[Dataset entries]
========================

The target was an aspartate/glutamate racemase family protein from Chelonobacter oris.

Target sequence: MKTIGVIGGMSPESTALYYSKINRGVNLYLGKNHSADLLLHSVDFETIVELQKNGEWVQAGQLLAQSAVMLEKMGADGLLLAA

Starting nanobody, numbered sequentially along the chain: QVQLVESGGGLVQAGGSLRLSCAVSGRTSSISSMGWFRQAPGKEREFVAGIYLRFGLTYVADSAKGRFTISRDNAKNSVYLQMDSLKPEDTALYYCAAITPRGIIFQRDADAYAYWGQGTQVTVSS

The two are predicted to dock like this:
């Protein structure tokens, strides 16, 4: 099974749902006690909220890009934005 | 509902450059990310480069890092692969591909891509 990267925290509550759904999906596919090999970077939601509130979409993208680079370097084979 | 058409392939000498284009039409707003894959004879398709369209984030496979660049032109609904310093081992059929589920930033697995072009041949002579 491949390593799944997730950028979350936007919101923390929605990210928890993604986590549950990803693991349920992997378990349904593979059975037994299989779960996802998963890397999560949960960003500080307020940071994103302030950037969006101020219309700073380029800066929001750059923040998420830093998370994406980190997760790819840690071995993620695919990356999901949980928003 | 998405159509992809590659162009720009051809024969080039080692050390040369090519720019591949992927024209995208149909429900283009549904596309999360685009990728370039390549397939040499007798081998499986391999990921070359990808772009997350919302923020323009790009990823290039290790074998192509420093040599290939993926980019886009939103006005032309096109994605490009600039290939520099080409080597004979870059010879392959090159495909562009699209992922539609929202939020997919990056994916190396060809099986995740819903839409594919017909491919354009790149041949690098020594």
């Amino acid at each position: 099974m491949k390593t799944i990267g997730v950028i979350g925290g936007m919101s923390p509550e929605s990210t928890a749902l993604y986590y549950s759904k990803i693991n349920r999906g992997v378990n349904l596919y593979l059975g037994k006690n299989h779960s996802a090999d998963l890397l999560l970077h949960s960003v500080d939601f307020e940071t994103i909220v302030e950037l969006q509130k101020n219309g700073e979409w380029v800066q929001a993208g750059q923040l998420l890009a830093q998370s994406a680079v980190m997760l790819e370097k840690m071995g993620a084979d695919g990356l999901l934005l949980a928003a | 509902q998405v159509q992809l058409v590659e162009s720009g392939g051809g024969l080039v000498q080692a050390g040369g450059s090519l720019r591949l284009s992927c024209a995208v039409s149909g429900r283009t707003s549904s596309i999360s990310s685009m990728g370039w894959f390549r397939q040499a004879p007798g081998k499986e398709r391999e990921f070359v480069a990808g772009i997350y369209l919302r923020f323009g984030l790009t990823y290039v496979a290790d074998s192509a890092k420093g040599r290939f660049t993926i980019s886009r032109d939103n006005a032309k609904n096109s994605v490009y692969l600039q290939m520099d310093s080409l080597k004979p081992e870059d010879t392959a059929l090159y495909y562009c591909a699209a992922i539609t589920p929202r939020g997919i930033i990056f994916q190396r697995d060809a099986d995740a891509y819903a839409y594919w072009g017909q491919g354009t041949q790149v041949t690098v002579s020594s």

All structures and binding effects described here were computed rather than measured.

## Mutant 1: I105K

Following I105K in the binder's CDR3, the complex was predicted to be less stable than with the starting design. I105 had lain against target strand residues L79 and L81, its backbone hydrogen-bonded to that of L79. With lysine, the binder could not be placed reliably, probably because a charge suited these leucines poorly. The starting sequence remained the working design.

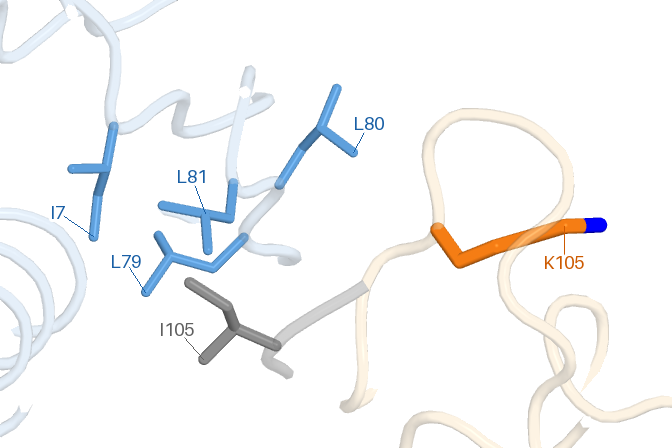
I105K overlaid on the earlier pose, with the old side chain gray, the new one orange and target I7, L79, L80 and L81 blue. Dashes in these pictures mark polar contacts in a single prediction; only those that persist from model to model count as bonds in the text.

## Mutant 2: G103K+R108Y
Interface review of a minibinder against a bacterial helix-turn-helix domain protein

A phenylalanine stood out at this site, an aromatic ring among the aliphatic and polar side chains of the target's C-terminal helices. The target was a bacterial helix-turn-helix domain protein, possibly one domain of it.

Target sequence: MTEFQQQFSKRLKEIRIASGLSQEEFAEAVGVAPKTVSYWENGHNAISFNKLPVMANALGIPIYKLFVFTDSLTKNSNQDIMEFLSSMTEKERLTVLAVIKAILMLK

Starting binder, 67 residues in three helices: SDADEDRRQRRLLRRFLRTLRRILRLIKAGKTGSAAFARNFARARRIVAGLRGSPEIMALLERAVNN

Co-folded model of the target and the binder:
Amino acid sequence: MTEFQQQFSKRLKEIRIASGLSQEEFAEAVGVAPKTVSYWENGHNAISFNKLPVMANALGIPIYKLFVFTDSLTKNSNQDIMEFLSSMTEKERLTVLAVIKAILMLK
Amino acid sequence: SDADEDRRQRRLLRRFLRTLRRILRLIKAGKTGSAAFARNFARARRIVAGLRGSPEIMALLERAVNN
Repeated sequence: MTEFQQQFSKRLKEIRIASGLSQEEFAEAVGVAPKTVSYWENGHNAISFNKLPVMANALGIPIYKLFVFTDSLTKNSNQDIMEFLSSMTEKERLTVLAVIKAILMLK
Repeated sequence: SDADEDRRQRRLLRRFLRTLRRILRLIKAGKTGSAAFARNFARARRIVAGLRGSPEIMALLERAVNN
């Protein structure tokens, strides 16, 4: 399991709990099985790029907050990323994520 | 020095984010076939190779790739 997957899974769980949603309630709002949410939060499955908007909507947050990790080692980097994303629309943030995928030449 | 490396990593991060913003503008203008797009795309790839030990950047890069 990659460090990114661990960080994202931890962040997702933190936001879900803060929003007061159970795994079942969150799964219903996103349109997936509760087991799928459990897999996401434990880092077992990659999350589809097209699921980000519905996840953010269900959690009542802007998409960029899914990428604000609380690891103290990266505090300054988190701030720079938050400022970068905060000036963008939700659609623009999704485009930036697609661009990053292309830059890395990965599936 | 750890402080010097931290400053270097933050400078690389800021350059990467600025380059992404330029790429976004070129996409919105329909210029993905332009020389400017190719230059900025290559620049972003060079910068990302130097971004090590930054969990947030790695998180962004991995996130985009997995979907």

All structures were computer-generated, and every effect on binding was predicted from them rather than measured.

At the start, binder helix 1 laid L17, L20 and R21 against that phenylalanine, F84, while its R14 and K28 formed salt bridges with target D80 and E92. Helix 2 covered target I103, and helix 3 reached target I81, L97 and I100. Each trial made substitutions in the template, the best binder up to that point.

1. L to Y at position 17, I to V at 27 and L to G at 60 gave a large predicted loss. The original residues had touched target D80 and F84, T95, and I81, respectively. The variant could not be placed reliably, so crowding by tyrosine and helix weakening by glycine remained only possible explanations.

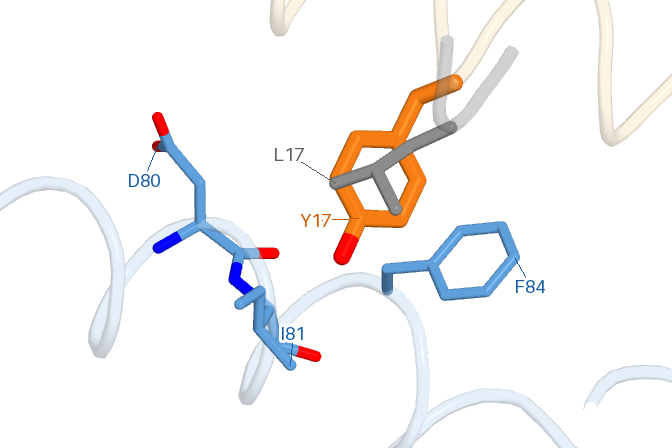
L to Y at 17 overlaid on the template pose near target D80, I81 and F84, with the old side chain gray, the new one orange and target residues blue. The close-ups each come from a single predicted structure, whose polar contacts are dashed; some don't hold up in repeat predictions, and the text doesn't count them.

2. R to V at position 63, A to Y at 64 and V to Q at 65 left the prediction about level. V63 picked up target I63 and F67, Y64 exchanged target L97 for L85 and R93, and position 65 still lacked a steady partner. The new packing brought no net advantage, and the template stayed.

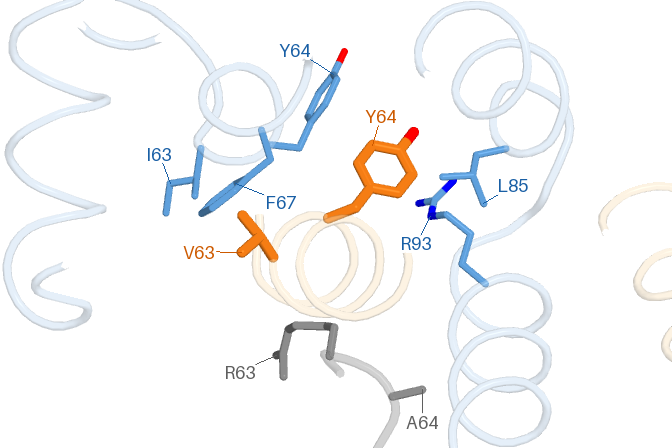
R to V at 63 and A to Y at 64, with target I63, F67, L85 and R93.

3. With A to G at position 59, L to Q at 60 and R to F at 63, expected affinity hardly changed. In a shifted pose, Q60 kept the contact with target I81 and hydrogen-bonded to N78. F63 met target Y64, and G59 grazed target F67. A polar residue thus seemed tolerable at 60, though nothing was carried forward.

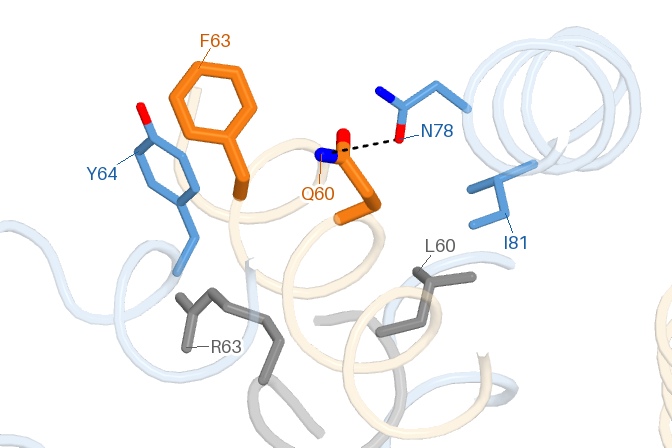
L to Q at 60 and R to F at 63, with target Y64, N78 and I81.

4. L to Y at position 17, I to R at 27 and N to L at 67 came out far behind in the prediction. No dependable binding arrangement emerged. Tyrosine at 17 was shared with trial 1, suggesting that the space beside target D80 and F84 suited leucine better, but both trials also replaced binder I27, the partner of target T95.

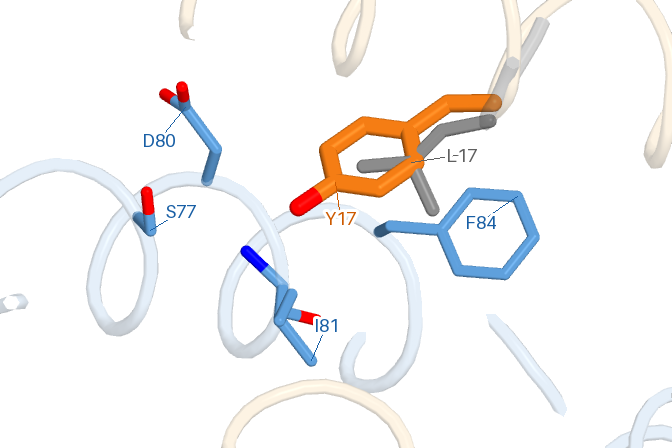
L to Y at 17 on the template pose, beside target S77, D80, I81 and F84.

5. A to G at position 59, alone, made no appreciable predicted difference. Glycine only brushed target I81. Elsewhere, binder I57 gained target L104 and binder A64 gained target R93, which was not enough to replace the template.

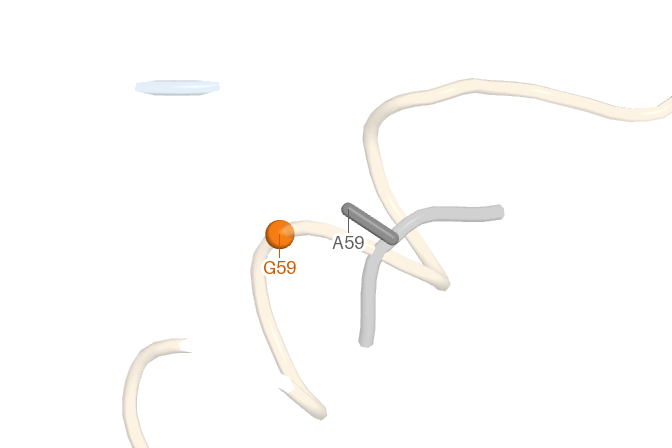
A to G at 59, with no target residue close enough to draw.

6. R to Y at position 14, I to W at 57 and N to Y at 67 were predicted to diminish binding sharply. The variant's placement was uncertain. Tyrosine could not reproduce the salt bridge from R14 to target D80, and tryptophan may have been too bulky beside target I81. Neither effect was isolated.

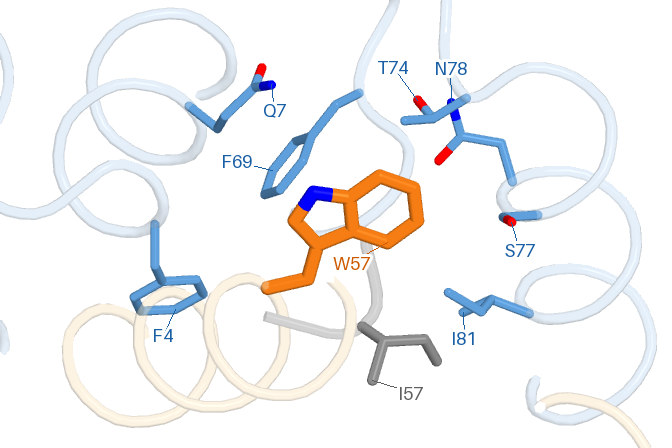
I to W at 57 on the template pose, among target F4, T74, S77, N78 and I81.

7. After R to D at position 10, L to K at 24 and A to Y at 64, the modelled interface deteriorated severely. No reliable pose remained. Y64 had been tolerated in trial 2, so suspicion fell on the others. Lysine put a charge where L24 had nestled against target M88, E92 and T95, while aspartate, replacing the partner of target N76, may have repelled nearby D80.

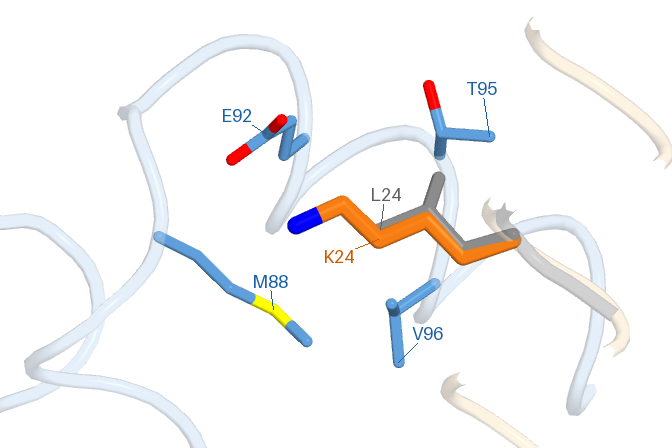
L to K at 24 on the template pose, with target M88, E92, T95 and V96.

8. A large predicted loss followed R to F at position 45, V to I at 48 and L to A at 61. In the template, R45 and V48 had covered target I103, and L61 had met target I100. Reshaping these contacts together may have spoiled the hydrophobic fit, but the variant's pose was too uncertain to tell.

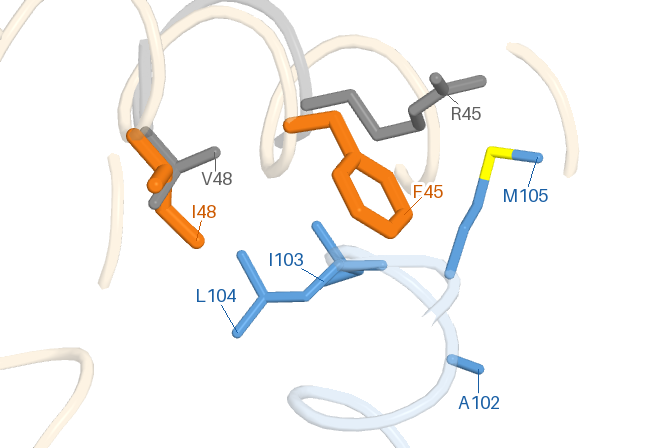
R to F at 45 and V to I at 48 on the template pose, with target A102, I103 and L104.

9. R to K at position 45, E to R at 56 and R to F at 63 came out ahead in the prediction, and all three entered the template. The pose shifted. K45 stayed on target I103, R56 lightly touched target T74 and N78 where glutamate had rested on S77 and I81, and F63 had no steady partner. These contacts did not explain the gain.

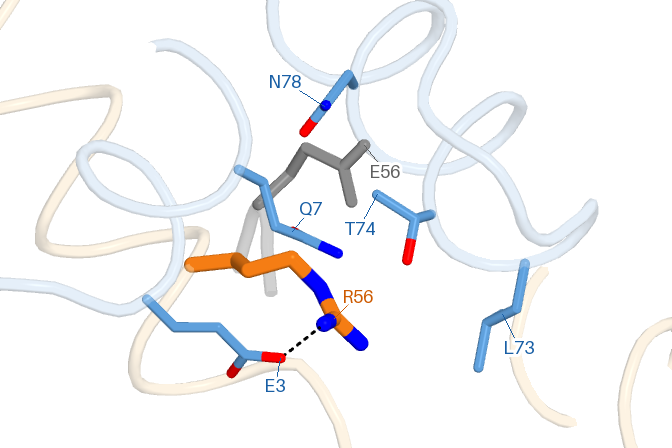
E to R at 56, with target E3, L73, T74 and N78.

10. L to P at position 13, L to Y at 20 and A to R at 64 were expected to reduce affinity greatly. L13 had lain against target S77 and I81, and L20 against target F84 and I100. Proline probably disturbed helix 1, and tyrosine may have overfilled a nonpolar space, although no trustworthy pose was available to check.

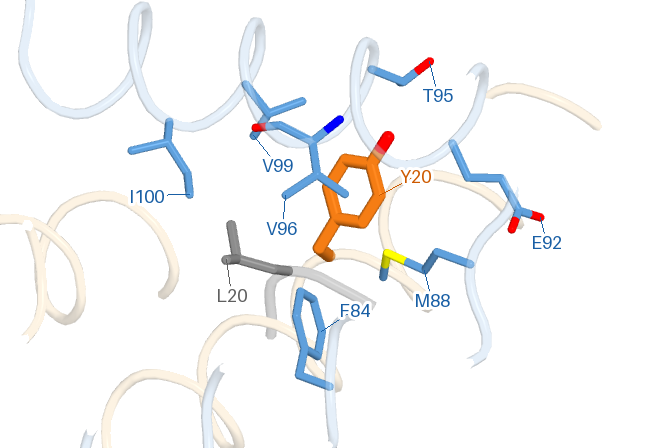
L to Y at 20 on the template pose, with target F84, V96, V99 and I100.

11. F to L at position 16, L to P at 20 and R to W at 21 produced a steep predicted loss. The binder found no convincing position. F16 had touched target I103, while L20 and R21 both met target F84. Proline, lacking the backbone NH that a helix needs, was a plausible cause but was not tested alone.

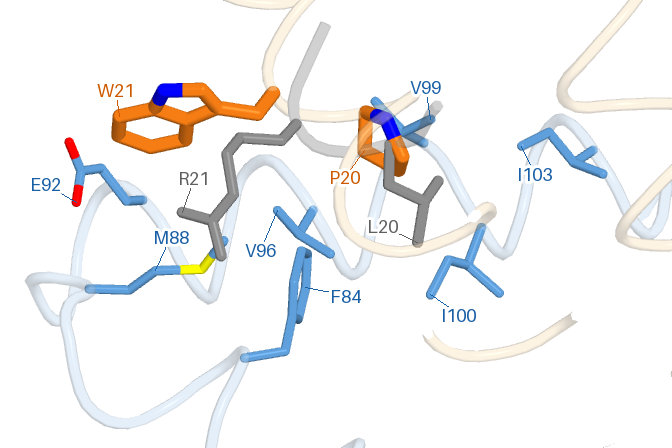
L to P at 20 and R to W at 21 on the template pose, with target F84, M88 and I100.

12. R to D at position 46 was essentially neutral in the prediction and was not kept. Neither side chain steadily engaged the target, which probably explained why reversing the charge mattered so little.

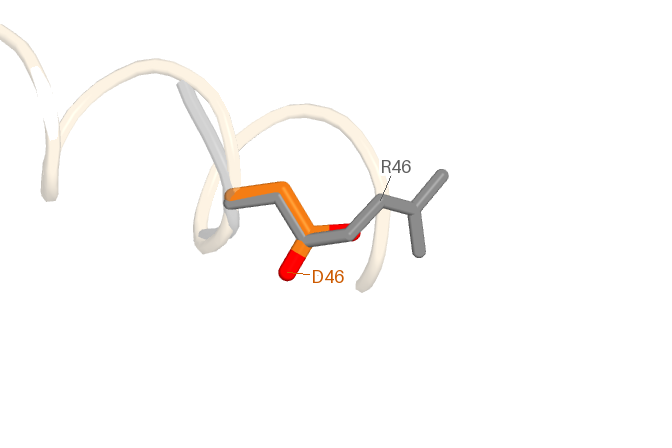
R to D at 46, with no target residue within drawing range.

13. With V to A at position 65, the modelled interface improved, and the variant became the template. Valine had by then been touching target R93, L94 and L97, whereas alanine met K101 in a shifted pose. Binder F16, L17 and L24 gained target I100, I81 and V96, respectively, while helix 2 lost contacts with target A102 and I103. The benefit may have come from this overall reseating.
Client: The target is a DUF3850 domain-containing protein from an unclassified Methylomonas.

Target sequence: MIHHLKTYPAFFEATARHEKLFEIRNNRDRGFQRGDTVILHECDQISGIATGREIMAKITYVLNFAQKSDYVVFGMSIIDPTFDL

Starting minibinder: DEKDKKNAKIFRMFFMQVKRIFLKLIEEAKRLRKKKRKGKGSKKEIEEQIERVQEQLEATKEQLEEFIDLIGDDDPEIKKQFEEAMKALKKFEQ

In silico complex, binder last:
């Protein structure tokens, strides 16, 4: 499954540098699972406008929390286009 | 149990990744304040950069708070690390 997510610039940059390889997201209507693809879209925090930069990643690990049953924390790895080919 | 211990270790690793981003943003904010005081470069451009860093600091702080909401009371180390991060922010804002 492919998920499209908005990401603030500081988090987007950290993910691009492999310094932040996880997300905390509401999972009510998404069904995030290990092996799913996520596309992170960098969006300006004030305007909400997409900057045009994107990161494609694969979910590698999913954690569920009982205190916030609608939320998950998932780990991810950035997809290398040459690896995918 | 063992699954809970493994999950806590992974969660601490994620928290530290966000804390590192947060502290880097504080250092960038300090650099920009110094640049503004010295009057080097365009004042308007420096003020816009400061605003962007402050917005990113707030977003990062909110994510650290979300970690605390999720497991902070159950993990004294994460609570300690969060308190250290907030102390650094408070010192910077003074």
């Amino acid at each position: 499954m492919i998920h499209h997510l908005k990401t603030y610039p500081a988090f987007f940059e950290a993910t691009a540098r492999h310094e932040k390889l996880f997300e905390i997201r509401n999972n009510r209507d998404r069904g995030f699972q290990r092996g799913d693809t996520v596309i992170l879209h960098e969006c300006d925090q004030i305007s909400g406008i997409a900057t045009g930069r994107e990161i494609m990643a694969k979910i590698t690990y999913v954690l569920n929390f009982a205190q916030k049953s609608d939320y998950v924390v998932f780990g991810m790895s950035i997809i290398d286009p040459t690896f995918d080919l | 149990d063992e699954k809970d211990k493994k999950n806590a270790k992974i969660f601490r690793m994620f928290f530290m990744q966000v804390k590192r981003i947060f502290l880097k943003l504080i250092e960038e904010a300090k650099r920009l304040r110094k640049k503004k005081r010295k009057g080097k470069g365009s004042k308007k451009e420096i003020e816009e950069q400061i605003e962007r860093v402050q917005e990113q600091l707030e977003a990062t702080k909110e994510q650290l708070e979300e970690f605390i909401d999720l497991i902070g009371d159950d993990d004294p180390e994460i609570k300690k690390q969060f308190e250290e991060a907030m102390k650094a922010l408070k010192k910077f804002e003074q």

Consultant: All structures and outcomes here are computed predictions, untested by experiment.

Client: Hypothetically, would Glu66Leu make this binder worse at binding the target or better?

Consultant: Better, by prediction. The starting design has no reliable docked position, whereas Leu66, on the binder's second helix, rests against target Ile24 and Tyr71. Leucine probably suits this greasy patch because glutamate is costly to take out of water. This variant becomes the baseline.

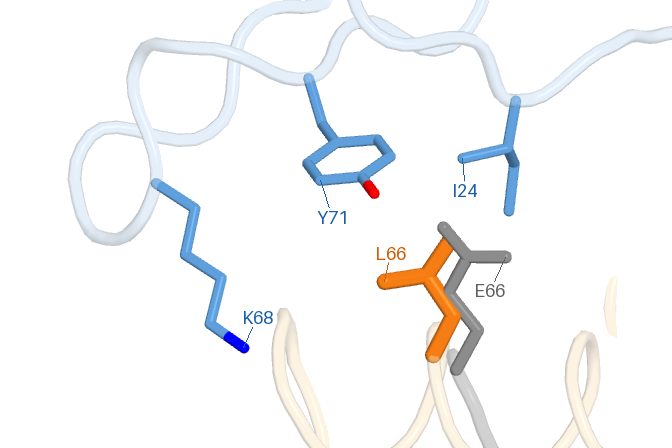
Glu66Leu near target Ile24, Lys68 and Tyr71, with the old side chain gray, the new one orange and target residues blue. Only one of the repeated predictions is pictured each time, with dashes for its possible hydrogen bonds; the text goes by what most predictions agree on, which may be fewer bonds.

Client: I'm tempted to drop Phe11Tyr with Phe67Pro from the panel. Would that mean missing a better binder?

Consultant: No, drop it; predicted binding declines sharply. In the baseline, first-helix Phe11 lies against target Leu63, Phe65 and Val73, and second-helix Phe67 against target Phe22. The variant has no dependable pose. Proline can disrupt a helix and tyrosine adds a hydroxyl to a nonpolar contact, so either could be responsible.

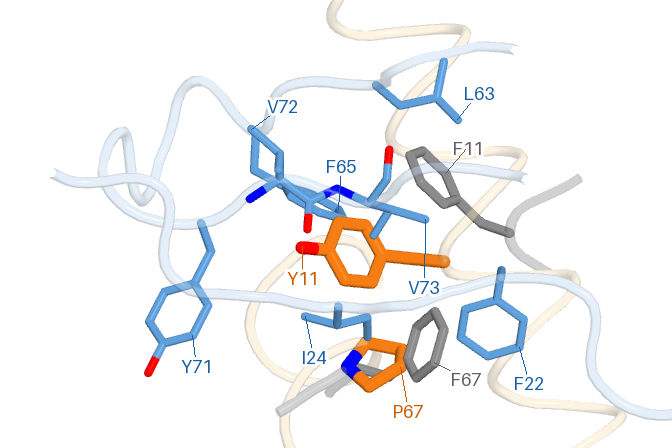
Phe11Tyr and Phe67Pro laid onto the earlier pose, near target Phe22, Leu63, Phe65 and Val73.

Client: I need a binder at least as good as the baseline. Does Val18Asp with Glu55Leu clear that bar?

========================

Task brief:
A word-for-word reproduction is needed of the lines above from the line containing "5. A to G at" through the line containing "6. R to Y at", with both ends kept and no pictures.

Completed exercise:
5. A to G at position 59, alone, made no appreciable predicted difference. Glycine only brushed target I81. Elsewhere, binder I57 gained target L104 and binder A64 gained target R93, which was not enough to replace the template.

A to G at 59, with no target residue close enough to draw.

6. R to Y at position 14, I to W at 57 and N to Y at 67 were predicted to diminish binding sharply. The variant's placement was uncertain. Tyrosine could not reproduce the salt bridge from R14 to target D80, and tryptophan may have been too bulky beside target I81. Neither effect was isolated.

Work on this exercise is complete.